FAQs about Art Deco and Art Nouveau
Here are the answers to some common questions you may have about Art Deco and Art Nouveau:
1. Can Art Deco Be Mixed with Art Nouveau?
Yes, Art Deco and Art Nouveau have been used alongside each other in modern decorative design. Contemporary art frequently merges geometric Art Deco patterns with the organic shapes and curves of Art Nouveau.
Eclectic Art Deco designs are common in interior design today, you’ll often find them complementing natural plant life in office spaces. Some modern residential spaces employ interior design that nods to Art Nouveau.
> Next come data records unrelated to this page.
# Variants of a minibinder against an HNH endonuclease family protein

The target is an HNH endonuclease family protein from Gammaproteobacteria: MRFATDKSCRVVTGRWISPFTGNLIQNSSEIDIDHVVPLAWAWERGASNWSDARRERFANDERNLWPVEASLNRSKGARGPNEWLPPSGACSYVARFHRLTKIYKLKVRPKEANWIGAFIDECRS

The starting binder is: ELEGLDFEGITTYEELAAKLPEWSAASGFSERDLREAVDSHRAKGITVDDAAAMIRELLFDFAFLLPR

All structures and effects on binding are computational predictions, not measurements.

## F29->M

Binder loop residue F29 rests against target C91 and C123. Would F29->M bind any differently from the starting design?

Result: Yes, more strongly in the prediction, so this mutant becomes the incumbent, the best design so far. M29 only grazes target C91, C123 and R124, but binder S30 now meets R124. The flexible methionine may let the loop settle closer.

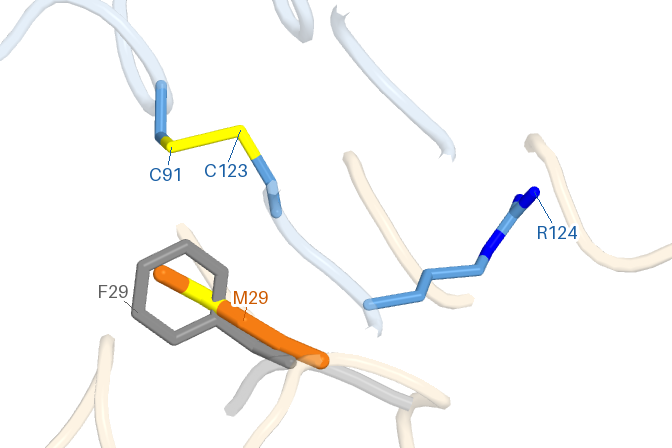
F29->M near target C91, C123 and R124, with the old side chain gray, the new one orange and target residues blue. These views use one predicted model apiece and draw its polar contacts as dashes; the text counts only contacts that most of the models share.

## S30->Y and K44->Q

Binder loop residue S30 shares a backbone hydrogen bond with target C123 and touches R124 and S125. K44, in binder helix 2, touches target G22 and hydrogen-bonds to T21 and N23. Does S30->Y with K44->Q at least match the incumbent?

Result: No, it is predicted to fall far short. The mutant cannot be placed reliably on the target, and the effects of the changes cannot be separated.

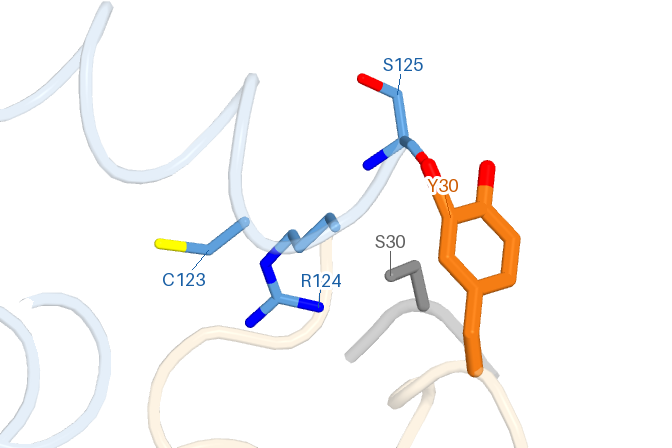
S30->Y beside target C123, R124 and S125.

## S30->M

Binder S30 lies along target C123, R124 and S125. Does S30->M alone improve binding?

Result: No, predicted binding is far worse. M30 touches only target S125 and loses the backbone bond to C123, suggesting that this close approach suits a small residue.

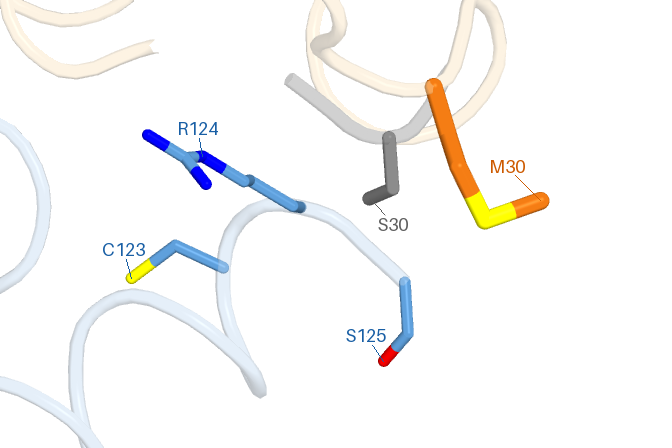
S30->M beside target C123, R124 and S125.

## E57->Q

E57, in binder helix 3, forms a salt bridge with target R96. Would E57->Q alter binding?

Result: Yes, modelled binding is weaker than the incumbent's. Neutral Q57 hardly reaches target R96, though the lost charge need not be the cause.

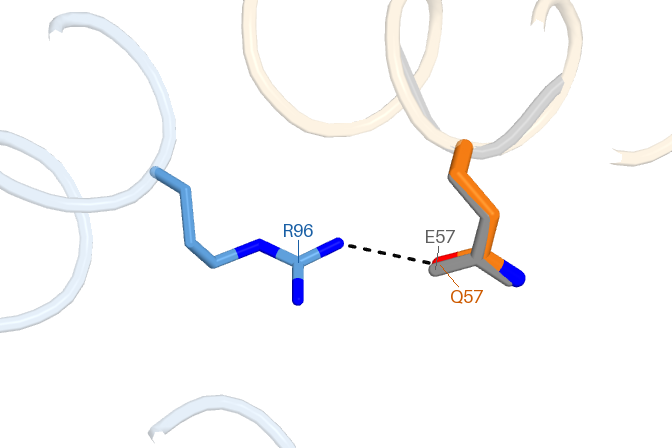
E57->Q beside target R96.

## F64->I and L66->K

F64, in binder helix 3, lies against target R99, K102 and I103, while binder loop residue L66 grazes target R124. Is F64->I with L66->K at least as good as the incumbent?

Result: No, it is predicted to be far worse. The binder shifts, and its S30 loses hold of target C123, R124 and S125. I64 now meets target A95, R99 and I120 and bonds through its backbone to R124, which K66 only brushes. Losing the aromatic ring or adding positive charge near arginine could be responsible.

Both styles remain relevant and continue to evolve as new trends emerge.
2. What Is Art Moderne?
Art Moderne (an American art movement of the 1930s and 40s) was the style that succeeded Art Deco and is considered a later phase of the artistic movement.
It comprises a horizontal design, focusing on movement and smoothness, underscored by bold and brassy themes.
In contrast, Art Deco highlights vertical patterns and geometric shapes.
3. Did Modern Art Replace Art Deco?
In a way, it did.
Following the Great Depression of the 1930s, modern materials, rich textiles, and luxurious furniture became unaffordable for Art Deco enthusiasts.
The advent of modern architecture, pioneered by Le Corbusier and the German Bauhaus movement, furthered Art Deco’s decline in Europe.
Architecture schools also began replacing the aesthetics of Art Deco with the emerging modern style. However, Art Deco isn’t completely dead and can occasionally be seen in elements of modern interior design.
Art Deco and Art Nouveau were groundbreaking styles that laid the foundation for modern art. To this day, some of the most collectible contemporary artworks feature borrowed elements from both these styles.